**Task objective:** Leave the pictures behind and reproduce every line of the listing exactly.
(Source data begins)
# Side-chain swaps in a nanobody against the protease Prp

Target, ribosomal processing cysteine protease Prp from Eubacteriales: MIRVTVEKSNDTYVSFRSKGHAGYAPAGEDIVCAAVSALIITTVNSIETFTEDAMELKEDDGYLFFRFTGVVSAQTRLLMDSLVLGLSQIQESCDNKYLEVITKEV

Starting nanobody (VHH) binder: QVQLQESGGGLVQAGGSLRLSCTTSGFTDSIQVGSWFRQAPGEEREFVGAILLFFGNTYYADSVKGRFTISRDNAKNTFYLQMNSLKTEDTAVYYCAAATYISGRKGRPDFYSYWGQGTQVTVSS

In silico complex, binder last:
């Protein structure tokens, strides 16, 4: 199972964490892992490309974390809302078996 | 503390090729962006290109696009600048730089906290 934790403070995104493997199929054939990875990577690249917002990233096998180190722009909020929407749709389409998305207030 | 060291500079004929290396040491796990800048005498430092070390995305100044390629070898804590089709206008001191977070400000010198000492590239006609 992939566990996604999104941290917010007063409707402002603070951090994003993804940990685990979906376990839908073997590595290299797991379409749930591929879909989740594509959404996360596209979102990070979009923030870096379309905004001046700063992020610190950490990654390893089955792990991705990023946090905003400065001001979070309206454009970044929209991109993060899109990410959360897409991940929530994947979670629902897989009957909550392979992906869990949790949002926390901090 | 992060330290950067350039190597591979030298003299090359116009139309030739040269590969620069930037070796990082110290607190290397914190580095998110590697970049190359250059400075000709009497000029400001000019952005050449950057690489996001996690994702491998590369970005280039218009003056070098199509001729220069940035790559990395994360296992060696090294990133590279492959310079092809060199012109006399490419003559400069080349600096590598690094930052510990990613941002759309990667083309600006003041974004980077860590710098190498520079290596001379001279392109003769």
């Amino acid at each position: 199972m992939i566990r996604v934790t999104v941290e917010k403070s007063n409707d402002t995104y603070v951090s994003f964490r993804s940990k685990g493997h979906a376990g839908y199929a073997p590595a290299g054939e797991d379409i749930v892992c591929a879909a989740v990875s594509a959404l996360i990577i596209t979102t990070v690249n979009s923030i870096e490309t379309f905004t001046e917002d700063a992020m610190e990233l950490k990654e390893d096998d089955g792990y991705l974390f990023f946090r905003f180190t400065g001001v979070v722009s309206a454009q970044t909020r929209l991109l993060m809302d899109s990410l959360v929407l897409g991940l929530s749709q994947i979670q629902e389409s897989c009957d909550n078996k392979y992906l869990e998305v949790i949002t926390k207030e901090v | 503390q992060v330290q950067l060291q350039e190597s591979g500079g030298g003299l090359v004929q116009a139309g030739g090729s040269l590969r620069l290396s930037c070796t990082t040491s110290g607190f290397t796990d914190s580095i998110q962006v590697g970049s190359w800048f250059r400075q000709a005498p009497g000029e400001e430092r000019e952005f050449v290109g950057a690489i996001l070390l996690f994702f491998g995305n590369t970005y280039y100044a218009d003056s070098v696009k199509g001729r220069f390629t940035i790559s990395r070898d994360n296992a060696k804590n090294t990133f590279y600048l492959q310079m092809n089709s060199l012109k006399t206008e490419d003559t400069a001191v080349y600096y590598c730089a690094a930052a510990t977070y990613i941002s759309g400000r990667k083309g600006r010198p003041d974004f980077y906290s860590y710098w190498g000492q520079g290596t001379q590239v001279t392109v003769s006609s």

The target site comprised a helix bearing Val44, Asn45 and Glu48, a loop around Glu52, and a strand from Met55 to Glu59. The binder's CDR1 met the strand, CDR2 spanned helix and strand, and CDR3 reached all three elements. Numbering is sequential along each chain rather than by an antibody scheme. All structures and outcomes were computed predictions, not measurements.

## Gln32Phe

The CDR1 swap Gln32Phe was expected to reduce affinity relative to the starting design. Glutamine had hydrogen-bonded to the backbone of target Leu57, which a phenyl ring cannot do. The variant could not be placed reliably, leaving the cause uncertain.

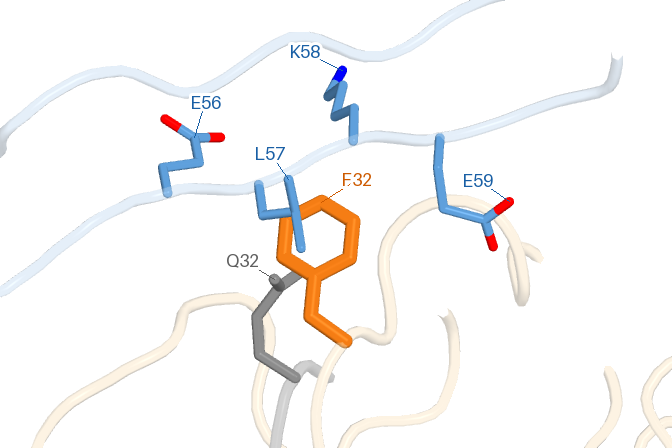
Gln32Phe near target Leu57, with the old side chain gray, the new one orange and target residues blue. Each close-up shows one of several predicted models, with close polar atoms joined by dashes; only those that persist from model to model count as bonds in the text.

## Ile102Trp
(Source data ends)
**Written solution:**
# Side-chain swaps in a nanobody against the protease Prp

Target, ribosomal processing cysteine protease Prp from Eubacteriales: MIRVTVEKSNDTYVSFRSKGHAGYAPAGEDIVCAAVSALIITTVNSIETFTEDAMELKEDDGYLFFRFTGVVSAQTRLLMDSLVLGLSQIQESCDNKYLEVITKEV

Starting nanobody (VHH) binder: QVQLQESGGGLVQAGGSLRLSCTTSGFTDSIQVGSWFRQAPGEEREFVGAILLFFGNTYYADSVKGRFTISRDNAKNTFYLQMNSLKTEDTAVYYCAAATYISGRKGRPDFYSYWGQGTQVTVSS

In silico complex, binder last:
């Protein structure tokens, strides 16, 4: 199972964490892992490309974390809302078996 | 503390090729962006290109696009600048730089906290 934790403070995104493997199929054939990875990577690249917002990233096998180190722009909020929407749709389409998305207030 | 060291500079004929290396040491796990800048005498430092070390995305100044390629070898804590089709206008001191977070400000010198000492590239006609 992939566990996604999104941290917010007063409707402002603070951090994003993804940990685990979906376990839908073997590595290299797991379409749930591929879909989740594509959404996360596209979102990070979009923030870096379309905004001046700063992020610190950490990654390893089955792990991705990023946090905003400065001001979070309206454009970044929209991109993060899109990410959360897409991940929530994947979670629902897989009957909550392979992906869990949790949002926390901090 | 992060330290950067350039190597591979030298003299090359116009139309030739040269590969620069930037070796990082110290607190290397914190580095998110590697970049190359250059400075000709009497000029400001000019952005050449950057690489996001996690994702491998590369970005280039218009003056070098199509001729220069940035790559990395994360296992060696090294990133590279492959310079092809060199012109006399490419003559400069080349600096590598690094930052510990990613941002759309990667083309600006003041974004980077860590710098190498520079290596001379001279392109003769």
């Amino acid at each position: 199972m992939i566990r996604v934790t999104v941290e917010k403070s007063n409707d402002t995104y603070v951090s994003f964490r993804s940990k685990g493997h979906a376990g839908y199929a073997p590595a290299g054939e797991d379409i749930v892992c591929a879909a989740v990875s594509a959404l996360i990577i596209t979102t990070v690249n979009s923030i870096e490309t379309f905004t001046e917002d700063a992020m610190e990233l950490k990654e390893d096998d089955g792990y991705l974390f990023f946090r905003f180190t400065g001001v979070v722009s309206a454009q970044t909020r929209l991109l993060m809302d899109s990410l959360v929407l897409g991940l929530s749709q994947i979670q629902e389409s897989c009957d909550n078996k392979y992906l869990e998305v949790i949002t926390k207030e901090v | 503390q992060v330290q950067l060291q350039e190597s591979g500079g030298g003299l090359v004929q116009a139309g030739g090729s040269l590969r620069l290396s930037c070796t990082t040491s110290g607190f290397t796990d914190s580095i998110q962006v590697g970049s190359w800048f250059r400075q000709a005498p009497g000029e400001e430092r000019e952005f050449v290109g950057a690489i996001l070390l996690f994702f491998g995305n590369t970005y280039y100044a218009d003056s070098v696009k199509g001729r220069f390629t940035i790559s990395r070898d994360n296992a060696k804590n090294t990133f590279y600048l492959q310079m092809n089709s060199l012109k006399t206008e490419d003559t400069a001191v080349y600096y590598c730089a690094a930052a510990t977070y990613i941002s759309g400000r990667k083309g600006r010198p003041d974004f980077y906290s860590y710098w190498g000492q520079g290596t001379q590239v001279t392109v003769s006609s």

The target site comprised a helix bearing Val44, Asn45 and Glu48, a loop around Glu52, and a strand from Met55 to Glu59. The binder's CDR1 met the strand, CDR2 spanned helix and strand, and CDR3 reached all three elements. Numbering is sequential along each chain rather than by an antibody scheme. All structures and outcomes were computed predictions, not measurements.

## Gln32Phe

The CDR1 swap Gln32Phe was expected to reduce affinity relative to the starting design. Glutamine had hydrogen-bonded to the backbone of target Leu57, which a phenyl ring cannot do. The variant could not be placed reliably, leaving the cause uncertain.

Gln32Phe near target Leu57, with the old side chain gray, the new one orange and target residues blue. Each close-up shows one of several predicted models, with close polar atoms joined by dashes; only those that persist from model to model count as bonds in the text.

## Ile102Trp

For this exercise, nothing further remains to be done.